REQUIRED WORK:
Under this line are the records; write out word for word the part that begins at the line containing "The first candidate" and ends at the line containing "E17L with target", and no more.

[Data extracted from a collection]
>>>

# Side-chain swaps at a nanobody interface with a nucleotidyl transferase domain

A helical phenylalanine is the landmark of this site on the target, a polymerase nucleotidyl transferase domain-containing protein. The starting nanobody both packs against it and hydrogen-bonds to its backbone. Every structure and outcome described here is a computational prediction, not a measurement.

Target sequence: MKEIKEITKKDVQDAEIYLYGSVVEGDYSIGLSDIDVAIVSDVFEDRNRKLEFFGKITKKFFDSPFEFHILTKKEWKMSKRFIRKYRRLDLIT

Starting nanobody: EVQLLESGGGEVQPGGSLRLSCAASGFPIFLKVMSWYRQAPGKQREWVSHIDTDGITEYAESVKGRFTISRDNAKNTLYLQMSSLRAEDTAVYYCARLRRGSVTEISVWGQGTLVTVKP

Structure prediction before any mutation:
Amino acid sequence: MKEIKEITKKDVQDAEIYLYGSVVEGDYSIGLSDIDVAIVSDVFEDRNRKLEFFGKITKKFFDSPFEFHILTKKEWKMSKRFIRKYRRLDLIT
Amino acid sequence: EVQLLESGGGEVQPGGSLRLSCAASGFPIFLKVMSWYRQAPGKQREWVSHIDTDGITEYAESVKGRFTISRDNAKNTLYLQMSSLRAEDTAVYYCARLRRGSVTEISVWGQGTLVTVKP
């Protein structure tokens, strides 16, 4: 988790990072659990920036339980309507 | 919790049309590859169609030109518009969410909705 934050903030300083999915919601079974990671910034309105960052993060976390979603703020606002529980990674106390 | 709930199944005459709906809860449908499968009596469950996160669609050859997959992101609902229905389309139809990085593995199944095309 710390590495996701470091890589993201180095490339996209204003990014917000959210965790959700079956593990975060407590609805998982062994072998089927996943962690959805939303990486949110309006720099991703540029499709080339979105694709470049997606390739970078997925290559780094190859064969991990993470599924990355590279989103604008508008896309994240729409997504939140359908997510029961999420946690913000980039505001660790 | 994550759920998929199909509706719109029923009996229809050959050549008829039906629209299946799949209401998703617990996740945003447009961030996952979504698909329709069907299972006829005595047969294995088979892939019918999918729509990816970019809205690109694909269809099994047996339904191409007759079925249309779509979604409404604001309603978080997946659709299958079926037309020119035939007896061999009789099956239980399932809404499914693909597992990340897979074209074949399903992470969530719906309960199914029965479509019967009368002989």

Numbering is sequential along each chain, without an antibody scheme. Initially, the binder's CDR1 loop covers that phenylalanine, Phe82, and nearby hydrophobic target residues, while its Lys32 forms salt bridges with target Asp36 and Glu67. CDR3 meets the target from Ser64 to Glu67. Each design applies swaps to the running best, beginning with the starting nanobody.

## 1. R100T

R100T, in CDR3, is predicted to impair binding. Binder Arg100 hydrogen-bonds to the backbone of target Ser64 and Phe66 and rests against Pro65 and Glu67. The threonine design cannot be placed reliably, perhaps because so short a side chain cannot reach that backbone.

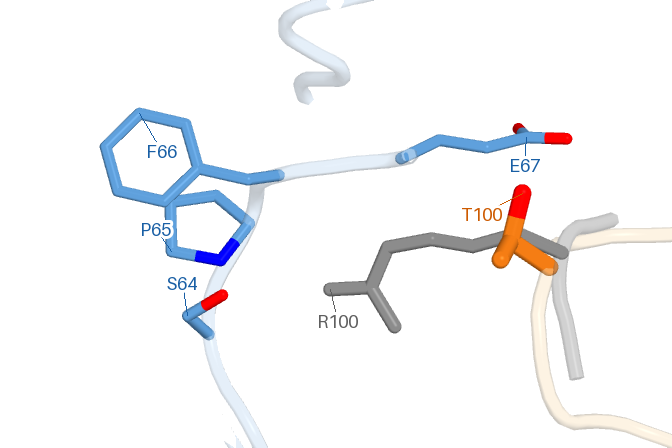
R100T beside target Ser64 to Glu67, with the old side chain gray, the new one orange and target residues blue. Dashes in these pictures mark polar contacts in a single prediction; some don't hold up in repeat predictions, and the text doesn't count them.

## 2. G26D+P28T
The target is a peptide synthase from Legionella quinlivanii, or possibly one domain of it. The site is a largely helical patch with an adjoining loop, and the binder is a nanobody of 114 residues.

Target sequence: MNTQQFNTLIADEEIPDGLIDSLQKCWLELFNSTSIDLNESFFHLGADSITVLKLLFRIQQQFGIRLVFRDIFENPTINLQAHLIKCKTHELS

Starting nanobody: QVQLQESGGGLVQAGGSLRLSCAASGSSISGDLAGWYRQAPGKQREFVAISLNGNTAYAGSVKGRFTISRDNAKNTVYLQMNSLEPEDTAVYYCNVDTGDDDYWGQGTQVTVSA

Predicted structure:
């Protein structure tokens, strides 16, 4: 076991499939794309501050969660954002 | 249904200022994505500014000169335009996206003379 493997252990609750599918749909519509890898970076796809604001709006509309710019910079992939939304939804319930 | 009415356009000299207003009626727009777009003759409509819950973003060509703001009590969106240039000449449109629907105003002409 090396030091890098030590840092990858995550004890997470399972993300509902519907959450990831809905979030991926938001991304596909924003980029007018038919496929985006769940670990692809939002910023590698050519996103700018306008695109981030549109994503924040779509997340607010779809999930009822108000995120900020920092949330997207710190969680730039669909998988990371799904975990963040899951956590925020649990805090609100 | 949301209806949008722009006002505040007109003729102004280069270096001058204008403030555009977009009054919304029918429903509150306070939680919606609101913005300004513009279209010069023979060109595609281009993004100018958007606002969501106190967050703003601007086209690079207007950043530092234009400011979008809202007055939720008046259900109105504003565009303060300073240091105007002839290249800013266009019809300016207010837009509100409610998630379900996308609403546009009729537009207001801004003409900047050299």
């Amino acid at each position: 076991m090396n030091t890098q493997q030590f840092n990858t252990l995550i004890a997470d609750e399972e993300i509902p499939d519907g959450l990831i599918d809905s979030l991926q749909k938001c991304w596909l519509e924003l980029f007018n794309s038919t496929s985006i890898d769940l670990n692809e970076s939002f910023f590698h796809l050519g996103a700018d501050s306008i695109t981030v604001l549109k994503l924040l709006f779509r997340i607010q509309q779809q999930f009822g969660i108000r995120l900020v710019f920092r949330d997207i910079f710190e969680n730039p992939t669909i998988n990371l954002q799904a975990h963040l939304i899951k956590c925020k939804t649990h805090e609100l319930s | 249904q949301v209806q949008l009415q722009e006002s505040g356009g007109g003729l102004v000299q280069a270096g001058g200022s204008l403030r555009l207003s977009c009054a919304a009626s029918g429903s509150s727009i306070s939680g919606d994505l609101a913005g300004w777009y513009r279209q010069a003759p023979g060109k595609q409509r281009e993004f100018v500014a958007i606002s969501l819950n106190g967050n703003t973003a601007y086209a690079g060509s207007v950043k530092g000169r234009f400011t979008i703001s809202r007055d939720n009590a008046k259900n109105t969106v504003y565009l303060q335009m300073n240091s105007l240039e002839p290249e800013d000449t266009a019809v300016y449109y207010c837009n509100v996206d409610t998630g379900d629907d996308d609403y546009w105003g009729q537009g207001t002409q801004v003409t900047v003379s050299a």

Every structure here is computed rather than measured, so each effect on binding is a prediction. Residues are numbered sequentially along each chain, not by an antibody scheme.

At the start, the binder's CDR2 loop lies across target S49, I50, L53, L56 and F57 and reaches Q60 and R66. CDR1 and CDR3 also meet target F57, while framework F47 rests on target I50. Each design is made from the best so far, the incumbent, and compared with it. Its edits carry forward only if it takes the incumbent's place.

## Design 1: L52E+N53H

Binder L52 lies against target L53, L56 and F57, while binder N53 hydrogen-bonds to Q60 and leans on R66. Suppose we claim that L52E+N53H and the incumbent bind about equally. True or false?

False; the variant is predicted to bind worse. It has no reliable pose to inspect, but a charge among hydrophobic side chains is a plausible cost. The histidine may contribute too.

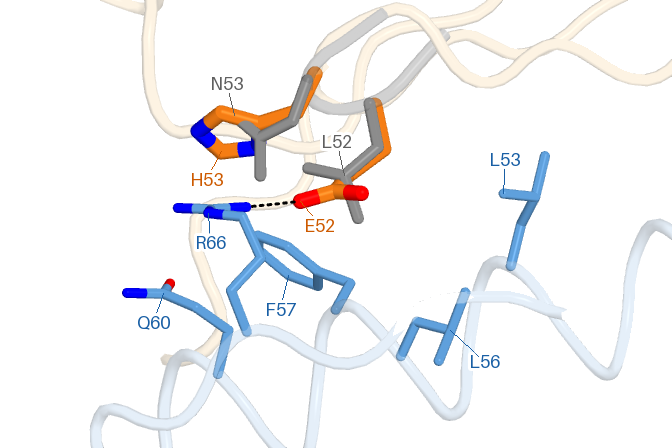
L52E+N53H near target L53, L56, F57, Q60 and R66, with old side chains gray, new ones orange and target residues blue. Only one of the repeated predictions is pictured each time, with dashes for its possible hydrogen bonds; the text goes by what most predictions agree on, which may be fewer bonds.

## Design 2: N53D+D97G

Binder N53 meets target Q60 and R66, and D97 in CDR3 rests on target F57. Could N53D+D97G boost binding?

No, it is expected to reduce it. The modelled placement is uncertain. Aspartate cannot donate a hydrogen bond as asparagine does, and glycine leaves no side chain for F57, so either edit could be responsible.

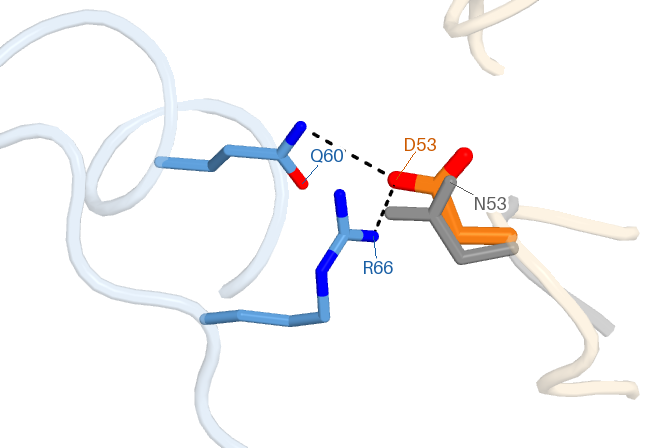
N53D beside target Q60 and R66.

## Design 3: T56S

<<<
>>>

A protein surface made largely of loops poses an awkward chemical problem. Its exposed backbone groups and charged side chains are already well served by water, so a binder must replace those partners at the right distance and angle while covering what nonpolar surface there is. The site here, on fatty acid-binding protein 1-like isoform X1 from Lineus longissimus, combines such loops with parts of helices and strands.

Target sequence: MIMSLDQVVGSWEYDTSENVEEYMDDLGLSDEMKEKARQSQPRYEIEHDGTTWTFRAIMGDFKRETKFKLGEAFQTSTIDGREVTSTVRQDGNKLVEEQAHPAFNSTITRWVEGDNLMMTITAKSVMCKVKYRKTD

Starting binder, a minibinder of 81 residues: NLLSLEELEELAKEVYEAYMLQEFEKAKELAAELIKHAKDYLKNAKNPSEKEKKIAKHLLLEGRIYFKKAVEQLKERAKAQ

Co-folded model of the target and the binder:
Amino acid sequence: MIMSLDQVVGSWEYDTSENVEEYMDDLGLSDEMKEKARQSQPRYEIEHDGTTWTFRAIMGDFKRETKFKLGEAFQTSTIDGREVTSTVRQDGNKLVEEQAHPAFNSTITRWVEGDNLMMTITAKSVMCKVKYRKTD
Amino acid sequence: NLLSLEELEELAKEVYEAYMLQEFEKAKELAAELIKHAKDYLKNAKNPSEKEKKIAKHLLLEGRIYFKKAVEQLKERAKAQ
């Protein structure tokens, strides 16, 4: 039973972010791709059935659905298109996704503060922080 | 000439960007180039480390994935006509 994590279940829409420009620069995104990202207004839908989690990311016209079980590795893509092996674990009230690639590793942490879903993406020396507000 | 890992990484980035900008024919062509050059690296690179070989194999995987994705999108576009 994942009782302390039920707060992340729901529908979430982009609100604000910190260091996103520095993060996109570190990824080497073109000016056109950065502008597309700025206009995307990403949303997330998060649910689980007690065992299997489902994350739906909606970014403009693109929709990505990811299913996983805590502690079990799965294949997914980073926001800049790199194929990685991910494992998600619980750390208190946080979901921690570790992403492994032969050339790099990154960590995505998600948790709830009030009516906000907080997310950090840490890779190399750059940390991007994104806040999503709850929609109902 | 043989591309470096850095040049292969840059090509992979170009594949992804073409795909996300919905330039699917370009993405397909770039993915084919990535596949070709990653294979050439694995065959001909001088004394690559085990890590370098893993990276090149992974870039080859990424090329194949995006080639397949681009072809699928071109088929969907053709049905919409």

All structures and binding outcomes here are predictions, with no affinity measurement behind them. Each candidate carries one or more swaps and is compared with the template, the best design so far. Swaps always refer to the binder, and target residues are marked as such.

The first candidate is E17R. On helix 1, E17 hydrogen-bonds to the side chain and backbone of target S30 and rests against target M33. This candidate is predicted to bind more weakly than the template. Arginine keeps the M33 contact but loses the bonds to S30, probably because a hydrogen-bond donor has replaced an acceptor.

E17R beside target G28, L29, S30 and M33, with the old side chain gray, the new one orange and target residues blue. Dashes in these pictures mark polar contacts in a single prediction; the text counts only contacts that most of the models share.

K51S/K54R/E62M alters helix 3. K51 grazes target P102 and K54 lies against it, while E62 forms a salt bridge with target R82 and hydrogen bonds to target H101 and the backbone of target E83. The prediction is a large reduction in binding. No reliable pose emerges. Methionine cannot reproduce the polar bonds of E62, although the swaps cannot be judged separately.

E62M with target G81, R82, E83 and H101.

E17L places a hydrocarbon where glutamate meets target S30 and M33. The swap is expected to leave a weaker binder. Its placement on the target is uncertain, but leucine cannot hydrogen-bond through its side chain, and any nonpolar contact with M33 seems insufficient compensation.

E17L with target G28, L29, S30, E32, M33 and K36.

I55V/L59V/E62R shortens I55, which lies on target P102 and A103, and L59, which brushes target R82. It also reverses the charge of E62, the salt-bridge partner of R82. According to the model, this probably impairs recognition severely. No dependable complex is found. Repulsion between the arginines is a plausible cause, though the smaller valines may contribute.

<<<
>>>

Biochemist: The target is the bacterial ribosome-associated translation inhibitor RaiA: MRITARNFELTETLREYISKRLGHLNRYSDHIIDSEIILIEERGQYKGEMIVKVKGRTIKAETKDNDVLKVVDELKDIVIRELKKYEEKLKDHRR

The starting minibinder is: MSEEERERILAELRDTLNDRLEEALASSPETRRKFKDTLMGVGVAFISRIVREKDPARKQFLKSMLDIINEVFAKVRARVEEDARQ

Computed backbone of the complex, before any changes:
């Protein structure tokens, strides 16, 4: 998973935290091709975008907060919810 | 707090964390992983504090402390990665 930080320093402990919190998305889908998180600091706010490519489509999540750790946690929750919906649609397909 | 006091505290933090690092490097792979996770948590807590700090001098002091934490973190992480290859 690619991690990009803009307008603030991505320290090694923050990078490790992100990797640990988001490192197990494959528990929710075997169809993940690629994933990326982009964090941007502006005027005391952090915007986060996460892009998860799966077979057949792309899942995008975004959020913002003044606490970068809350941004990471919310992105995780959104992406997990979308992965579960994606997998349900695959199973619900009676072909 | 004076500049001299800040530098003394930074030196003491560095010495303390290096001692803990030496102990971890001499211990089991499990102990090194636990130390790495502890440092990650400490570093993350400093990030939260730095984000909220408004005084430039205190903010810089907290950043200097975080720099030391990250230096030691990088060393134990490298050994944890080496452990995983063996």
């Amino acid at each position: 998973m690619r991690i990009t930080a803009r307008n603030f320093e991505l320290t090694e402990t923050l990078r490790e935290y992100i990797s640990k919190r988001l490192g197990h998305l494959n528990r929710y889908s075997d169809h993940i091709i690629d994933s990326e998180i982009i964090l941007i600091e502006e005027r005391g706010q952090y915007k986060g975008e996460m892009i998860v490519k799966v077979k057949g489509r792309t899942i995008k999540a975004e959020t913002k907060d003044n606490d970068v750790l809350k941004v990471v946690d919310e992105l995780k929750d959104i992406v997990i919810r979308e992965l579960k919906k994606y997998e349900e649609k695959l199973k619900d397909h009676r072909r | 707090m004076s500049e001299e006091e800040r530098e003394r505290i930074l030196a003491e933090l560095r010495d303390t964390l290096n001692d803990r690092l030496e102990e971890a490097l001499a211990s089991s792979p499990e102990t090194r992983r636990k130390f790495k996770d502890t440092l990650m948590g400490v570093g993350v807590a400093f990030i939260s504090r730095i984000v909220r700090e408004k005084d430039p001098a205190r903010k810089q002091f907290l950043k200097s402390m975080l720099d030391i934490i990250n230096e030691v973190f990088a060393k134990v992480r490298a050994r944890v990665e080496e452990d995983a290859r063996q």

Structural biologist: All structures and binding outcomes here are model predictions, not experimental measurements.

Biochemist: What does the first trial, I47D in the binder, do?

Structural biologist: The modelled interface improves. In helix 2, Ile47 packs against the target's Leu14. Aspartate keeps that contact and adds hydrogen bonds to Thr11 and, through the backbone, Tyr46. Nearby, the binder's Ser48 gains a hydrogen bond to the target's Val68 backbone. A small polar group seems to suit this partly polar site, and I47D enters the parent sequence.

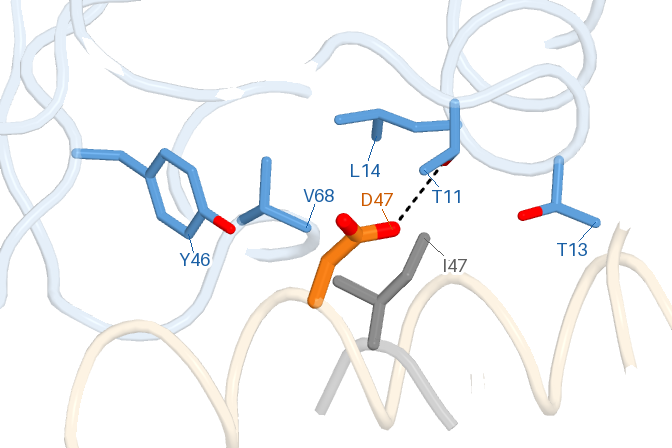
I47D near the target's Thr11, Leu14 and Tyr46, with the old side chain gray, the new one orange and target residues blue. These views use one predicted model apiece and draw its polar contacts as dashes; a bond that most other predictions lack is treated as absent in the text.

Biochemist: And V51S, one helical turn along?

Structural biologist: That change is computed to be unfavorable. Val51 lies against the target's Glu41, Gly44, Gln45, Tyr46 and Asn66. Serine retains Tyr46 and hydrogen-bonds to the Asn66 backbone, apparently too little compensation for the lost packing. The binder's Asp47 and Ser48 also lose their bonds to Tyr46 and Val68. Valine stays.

<<<

WRITTEN SOLUTION:
The first candidate is E17R. On helix 1, E17 hydrogen-bonds to the side chain and backbone of target S30 and rests against target M33. This candidate is predicted to bind more weakly than the template. Arginine keeps the M33 contact but loses the bonds to S30, probably because a hydrogen-bond donor has replaced an acceptor.

E17R beside target G28, L29, S30 and M33, with the old side chain gray, the new one orange and target residues blue. Dashes in these pictures mark polar contacts in a single prediction; the text counts only contacts that most of the models share.

K51S/K54R/E62M alters helix 3. K51 grazes target P102 and K54 lies against it, while E62 forms a salt bridge with target R82 and hydrogen bonds to target H101 and the backbone of target E83. The prediction is a large reduction in binding. No reliable pose emerges. Methionine cannot reproduce the polar bonds of E62, although the swaps cannot be judged separately.

E62M with target G81, R82, E83 and H101.

E17L places a hydrocarbon where glutamate meets target S30 and M33. The swap is expected to leave a weaker binder. Its placement on the target is uncertain, but leucine cannot hydrogen-bond through its side chain, and any nonpolar contact with M33 seems insufficient compensation.

E17L with target G28, L29, S30, E32, M33 and K36.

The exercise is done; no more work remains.